Extracted data entries:
[Start of Attachment]

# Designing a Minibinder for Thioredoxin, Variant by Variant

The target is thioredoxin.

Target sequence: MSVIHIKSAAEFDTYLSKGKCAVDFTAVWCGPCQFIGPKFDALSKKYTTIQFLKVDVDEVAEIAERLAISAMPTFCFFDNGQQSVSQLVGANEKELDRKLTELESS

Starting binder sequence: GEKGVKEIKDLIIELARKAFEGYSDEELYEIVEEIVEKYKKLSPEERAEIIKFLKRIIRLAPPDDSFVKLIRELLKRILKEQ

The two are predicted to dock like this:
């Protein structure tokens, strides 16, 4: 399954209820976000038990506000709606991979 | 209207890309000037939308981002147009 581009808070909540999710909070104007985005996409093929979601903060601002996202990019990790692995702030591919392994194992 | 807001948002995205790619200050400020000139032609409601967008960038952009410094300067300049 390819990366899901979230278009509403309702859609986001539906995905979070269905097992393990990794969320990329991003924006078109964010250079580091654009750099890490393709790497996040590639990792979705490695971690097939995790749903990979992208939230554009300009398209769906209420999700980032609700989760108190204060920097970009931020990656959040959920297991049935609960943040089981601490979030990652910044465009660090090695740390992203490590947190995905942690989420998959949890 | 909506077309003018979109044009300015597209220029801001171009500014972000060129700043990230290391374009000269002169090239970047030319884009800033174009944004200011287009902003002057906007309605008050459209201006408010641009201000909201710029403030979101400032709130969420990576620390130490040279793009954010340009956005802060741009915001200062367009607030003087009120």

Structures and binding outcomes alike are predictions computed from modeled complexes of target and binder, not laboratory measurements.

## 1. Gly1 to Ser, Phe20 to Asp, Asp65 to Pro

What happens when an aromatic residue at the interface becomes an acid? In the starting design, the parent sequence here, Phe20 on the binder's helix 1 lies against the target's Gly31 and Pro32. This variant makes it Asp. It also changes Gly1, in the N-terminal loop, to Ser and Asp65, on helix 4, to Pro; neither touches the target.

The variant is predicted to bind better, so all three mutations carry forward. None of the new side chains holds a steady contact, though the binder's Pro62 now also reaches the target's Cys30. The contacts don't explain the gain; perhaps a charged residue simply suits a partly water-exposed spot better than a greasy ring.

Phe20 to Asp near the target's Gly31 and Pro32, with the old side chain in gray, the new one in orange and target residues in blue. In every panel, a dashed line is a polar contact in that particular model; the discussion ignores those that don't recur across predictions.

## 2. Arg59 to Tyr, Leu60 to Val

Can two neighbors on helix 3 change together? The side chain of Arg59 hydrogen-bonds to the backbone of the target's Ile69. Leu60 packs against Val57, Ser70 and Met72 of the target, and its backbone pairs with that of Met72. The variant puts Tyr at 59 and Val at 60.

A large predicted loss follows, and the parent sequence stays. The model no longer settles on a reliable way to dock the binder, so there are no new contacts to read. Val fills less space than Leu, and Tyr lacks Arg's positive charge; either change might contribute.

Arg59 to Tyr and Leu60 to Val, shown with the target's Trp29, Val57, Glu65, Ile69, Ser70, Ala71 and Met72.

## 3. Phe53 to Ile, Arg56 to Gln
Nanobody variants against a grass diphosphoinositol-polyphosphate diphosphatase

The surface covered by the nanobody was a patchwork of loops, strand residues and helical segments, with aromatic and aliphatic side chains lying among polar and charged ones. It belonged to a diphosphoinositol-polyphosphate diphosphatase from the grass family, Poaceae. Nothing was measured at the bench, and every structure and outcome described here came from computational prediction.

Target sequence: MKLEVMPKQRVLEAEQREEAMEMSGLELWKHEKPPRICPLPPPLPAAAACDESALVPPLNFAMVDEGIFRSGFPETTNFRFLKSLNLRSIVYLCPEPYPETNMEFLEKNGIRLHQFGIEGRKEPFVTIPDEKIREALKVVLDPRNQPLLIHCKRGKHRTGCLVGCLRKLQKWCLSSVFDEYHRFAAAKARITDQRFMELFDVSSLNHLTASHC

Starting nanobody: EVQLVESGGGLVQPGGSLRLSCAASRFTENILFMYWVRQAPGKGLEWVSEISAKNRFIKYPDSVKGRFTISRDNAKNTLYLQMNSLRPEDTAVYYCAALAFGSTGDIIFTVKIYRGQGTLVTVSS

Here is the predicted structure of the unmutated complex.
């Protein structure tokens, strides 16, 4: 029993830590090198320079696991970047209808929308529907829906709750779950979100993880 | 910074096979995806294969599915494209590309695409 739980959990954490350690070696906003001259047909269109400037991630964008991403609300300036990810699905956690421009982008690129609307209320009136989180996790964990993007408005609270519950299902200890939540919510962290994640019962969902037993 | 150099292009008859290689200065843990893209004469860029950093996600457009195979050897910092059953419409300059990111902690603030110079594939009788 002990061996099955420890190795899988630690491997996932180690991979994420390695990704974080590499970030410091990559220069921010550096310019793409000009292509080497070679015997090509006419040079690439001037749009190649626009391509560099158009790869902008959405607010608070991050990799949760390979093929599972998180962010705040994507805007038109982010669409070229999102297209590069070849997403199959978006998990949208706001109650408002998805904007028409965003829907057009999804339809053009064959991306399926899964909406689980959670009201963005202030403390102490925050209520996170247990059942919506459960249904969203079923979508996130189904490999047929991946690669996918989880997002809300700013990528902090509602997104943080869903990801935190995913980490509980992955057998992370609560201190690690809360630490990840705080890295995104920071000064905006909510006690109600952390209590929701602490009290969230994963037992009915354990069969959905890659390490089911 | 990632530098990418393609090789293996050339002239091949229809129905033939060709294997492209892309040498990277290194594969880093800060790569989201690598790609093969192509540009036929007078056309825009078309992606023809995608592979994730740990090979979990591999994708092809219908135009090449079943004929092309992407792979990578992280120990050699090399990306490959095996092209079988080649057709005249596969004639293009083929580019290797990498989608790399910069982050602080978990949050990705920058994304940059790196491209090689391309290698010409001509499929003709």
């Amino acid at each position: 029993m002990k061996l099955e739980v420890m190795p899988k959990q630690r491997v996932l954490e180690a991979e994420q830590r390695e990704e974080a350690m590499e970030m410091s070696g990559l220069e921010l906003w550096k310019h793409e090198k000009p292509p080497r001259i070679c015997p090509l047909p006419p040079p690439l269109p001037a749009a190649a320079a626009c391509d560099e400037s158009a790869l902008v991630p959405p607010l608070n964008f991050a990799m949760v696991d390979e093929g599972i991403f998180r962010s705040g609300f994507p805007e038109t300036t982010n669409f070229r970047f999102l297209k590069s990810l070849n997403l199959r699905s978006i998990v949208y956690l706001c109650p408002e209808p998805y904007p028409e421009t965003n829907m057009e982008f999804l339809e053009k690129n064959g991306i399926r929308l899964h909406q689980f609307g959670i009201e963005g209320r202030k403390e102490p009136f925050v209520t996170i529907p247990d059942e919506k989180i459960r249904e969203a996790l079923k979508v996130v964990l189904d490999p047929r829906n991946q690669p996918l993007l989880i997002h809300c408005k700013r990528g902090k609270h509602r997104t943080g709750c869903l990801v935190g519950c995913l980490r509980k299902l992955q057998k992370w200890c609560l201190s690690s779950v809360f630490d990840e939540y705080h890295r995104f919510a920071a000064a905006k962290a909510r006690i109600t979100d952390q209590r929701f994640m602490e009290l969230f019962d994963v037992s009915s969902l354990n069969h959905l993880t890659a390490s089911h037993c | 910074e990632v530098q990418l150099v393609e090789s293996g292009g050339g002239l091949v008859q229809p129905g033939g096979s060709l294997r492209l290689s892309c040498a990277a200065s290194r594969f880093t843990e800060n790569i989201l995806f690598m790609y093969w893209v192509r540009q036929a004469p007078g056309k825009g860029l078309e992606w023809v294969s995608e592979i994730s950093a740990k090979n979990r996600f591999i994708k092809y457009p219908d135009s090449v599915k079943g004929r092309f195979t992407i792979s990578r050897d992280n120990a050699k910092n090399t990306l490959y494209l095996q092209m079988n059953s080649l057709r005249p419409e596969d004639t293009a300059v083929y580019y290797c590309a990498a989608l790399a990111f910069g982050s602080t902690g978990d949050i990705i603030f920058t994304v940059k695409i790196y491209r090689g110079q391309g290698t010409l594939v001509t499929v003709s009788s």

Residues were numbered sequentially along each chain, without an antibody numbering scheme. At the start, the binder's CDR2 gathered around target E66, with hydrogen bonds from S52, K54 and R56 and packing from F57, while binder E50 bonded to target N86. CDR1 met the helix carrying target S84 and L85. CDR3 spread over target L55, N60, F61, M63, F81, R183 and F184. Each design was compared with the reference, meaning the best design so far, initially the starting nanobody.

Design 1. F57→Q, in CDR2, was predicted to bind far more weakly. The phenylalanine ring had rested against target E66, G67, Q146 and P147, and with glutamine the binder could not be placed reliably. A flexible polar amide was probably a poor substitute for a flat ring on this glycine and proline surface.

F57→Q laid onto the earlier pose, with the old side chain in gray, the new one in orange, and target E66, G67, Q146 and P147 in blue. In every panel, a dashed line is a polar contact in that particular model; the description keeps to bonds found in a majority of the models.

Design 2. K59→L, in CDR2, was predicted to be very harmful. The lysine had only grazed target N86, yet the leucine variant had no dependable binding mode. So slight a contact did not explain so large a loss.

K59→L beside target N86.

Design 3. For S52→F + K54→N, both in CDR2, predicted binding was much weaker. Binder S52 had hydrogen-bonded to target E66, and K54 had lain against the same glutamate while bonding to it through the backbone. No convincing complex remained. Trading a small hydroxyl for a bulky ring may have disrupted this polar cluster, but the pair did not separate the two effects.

[End of Attachment]

The lines to copy run from the first line of the entries to the line containing "## 1. Gly1 to Ser, Phe20 to Asp, Asp65 to Pro"; copy them exactly and output nothing else.

■ WRITTEN SOLUTION
# Designing a Minibinder for Thioredoxin, Variant by Variant

The target is thioredoxin.

Target sequence: MSVIHIKSAAEFDTYLSKGKCAVDFTAVWCGPCQFIGPKFDALSKKYTTIQFLKVDVDEVAEIAERLAISAMPTFCFFDNGQQSVSQLVGANEKELDRKLTELESS

Starting binder sequence: GEKGVKEIKDLIIELARKAFEGYSDEELYEIVEEIVEKYKKLSPEERAEIIKFLKRIIRLAPPDDSFVKLIRELLKRILKEQ

The two are predicted to dock like this:
């Protein structure tokens, strides 16, 4: 399954209820976000038990506000709606991979 | 209207890309000037939308981002147009 581009808070909540999710909070104007985005996409093929979601903060601002996202990019990790692995702030591919392994194992 | 807001948002995205790619200050400020000139032609409601967008960038952009410094300067300049 390819990366899901979230278009509403309702859609986001539906995905979070269905097992393990990794969320990329991003924006078109964010250079580091654009750099890490393709790497996040590639990792979705490695971690097939995790749903990979992208939230554009300009398209769906209420999700980032609700989760108190204060920097970009931020990656959040959920297991049935609960943040089981601490979030990652910044465009660090090695740390992203490590947190995905942690989420998959949890 | 909506077309003018979109044009300015597209220029801001171009500014972000060129700043990230290391374009000269002169090239970047030319884009800033174009944004200011287009902003002057906007309605008050459209201006408010641009201000909201710029403030979101400032709130969420990576620390130490040279793009954010340009956005802060741009915001200062367009607030003087009120």

Structures and binding outcomes alike are predictions computed from modeled complexes of target and binder, not laboratory measurements.

## 1. Gly1 to Ser, Phe20 to Asp, Asp65 to Pro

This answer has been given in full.